Das große Ziel der Forscher ist es, die Früherkennung für Tumorerkrankungen zu verbessern: „Wird der Tumor früh erkannt und gezielt behandelt, steigen die Heilungschancen“, sagt Gerstung. Bislang gibt es solche Screenings aber nur für eine begrenzte Zahl von Krebsarten wie zum Beispiel Brustkrebs. Es werden aber aktuell Tests in klinischen Studien erprobt, die weitere Krebsarten erkennen könnten. „Unsere Vorhersagemodelle könnten helfen, Menschen mit hohen Krebsrisiken zu identifizieren, die man gezielt in Studien zur Früherkennung aufnehmen könnte; dies hilft, die Trefferquoten solcher Tests zu erhöhen“, sagt Gerstung.

Wie funktionieren Vorhersagemodelle?

Für die Entwicklung ihrer Modelle haben die Datenwissenschaftler um Gerstung auf dänische Gesundheitsdaten zurückgreifen können. „Die Vorhersagemodelle wurden mit den Daten von 6,7 Millionen Dänen aus den Jahren 1995 bis 2014 trainiert“, so Gerstung. Es handelte sich um 90 Millionen Krankheitsdiagnosen, darunter 445 000 Krebserkrankungen von 20 verschiedenen Tumorarten. Dazu flossen mehr als 1000 unterschiedliche Vorerkrankungen ein, sowie Krebserkrankungen bei Familienmitgliedern und das Alter bei der Diagnose. Waren Gewicht oder Größe sowie Risikofaktoren wie Rauchen bekannt, wurden diese Daten eingespeist. Anschließend wurden die Modelle an Daten von 2015 bis 2018 validiert, die 4,7 Millionen Millionen Dänen umfassen. Die Ergebnisse dieser Studie erschienen im Juni 2024 in der Fachzeitschrift Lancet Digital Health.

Wie gut ist die Vorhersage?

Die Modelle der Forscher ermöglichen eine Aussage über die individuellen Risiken, an 20 verschiedenen Tumorarten zu erkranken. Besonders gut gelang die Vorhersage bei Tumorarten in Magen und Darm, sowie für Schilddrüsen-, Nieren und Gebärmutterkrebs. „Die Modelle ermitteln die statistischen Zusammenhänge zwischen Vorerkrankungen, Familiengeschichte und Lebensstil – basierend auf den tausenden oder Millionen von Fällen, mit denen sie trainiert worden sind“, sagt Gerstung. Nach wie vor spielt aber auch der Zufall eine Rolle: „Die Analysen ermöglichen keine exakte Vorhersage, bei welcher Person Krebs wirklich auftreten wird“, sagt Gerstung. Sie stellen aber das individuelle Risiko fest und ermöglichen einen Vergleich mit Personen ähnlicher Altersgruppe. Auch konnten Daten zu Risikofaktoren wie Rauchen oder Alkohol nur für einen geringen Teil der Personen erfasst werden. Dies beeinträchtigte ebenfalls die Treffsicherheit der Modelle.
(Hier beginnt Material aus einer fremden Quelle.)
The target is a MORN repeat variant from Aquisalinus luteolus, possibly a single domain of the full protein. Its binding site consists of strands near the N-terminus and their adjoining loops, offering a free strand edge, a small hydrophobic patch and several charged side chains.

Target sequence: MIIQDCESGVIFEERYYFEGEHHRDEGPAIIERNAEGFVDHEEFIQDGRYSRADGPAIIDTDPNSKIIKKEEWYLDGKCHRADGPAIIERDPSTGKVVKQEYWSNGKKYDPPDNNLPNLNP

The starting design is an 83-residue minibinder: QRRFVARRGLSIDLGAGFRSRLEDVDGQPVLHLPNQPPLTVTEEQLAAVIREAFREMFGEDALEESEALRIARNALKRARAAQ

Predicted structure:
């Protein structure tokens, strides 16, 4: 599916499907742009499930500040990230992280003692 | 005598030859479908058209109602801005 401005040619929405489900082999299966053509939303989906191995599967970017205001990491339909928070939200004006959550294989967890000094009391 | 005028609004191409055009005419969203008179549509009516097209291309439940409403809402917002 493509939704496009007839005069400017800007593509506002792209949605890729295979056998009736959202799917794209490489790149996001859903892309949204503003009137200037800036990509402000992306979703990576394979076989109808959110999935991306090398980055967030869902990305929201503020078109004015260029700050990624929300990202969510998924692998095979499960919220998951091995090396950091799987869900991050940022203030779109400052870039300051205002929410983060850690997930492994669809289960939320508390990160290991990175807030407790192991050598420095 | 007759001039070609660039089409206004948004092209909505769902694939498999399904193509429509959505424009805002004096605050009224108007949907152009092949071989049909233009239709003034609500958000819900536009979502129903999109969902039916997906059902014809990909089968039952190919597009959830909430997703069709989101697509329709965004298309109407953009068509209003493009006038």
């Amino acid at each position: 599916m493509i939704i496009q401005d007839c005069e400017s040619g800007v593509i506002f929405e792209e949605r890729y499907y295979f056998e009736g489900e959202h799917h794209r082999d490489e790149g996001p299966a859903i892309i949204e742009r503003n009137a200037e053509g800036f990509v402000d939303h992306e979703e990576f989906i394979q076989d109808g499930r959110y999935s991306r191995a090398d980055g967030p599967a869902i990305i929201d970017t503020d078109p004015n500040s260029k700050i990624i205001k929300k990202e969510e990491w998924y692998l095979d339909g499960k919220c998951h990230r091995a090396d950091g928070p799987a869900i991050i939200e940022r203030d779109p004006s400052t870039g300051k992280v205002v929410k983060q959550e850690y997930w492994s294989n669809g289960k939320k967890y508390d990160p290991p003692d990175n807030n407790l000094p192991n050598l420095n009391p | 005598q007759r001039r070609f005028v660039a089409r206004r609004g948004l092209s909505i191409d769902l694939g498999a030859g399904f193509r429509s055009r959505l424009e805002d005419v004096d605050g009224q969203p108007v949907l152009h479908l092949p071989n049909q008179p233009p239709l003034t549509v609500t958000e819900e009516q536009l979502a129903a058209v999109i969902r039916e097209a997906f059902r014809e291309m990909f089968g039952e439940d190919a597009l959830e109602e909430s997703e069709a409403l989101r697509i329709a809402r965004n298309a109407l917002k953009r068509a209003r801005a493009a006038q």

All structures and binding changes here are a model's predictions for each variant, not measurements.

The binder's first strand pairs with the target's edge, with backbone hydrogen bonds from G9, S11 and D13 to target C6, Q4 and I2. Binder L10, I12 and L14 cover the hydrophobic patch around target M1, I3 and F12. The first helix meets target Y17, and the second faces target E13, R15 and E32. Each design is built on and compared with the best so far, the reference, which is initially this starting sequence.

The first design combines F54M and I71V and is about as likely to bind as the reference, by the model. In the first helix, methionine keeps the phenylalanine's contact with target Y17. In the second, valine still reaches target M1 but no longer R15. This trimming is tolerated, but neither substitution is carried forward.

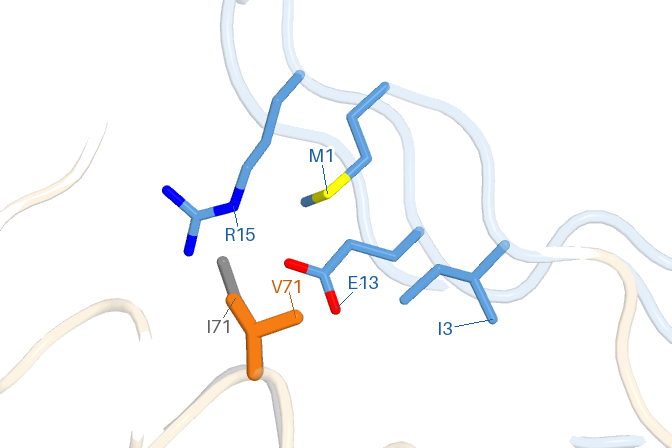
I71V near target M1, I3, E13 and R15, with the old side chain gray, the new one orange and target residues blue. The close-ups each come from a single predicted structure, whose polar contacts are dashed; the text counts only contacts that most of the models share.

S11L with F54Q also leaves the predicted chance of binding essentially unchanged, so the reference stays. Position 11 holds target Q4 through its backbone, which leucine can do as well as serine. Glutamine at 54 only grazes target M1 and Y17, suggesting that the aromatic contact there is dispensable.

Sind die Modelle auf andere Nationen übertragbar?

Ja. Dazu validierten die Forscher ihr Modelle auch an Daten der britischen UK Biobank. Es wurde dabei eine vergleichbare Treffsicherheit erzielt. „Voraussetzung dafür ist eine Datenbasis, wie sie derzeit nur in einigen Ländern verfügbar ist.“ Auch Deutschland hat begonnen, eine vergleichbare digitale Gesundheitsstruktur aufzubauen.

Lassen sich die Vorhersagemodelle auch auf andere Krankheiten ausweiten?

In einem neueren Modell, das die Forscher Delphi nannten und das aktuell als sogenanntes Preprint vorliegt, untersuchten die Forscher, inwieweit sich der Ansatz auch auf weitere Krankheiten übertragen lässt. „Tatsächlich können wir zeigen, dass wir zu nahezu jeder Krankheit Vorhersagen treffen können“, sagt Gerstung. Viele Erkrankungen treten altersbedingt auf, es zeigt sich aber, dass sich darüber hinaus noch genauere Aussagen basierend auf der individuellen Krankengeschichte treffen lassen. „Man gibt den Krankheitsverlauf bis zu einem bestimmten Alter ein – dann kann man beispielhaft den weiteren Verlauf simulieren“, sagt Gerstung. So lassen sich beispielsweise auch für Herz-Kreislauf-Erkrankungen die individuellen Risiken jeweils bestimmen. Solche Bewertungen könnten nicht nur zukünftig eine gezieltere Behandlung ermöglichen, sondern auch der Gesundheitspolitik helfen, die Krankheitslast der Bevölkerung besser vorherzusehen und zu berechnen – was auch der Planung des Gesundheitssystems zugute kommen könnte.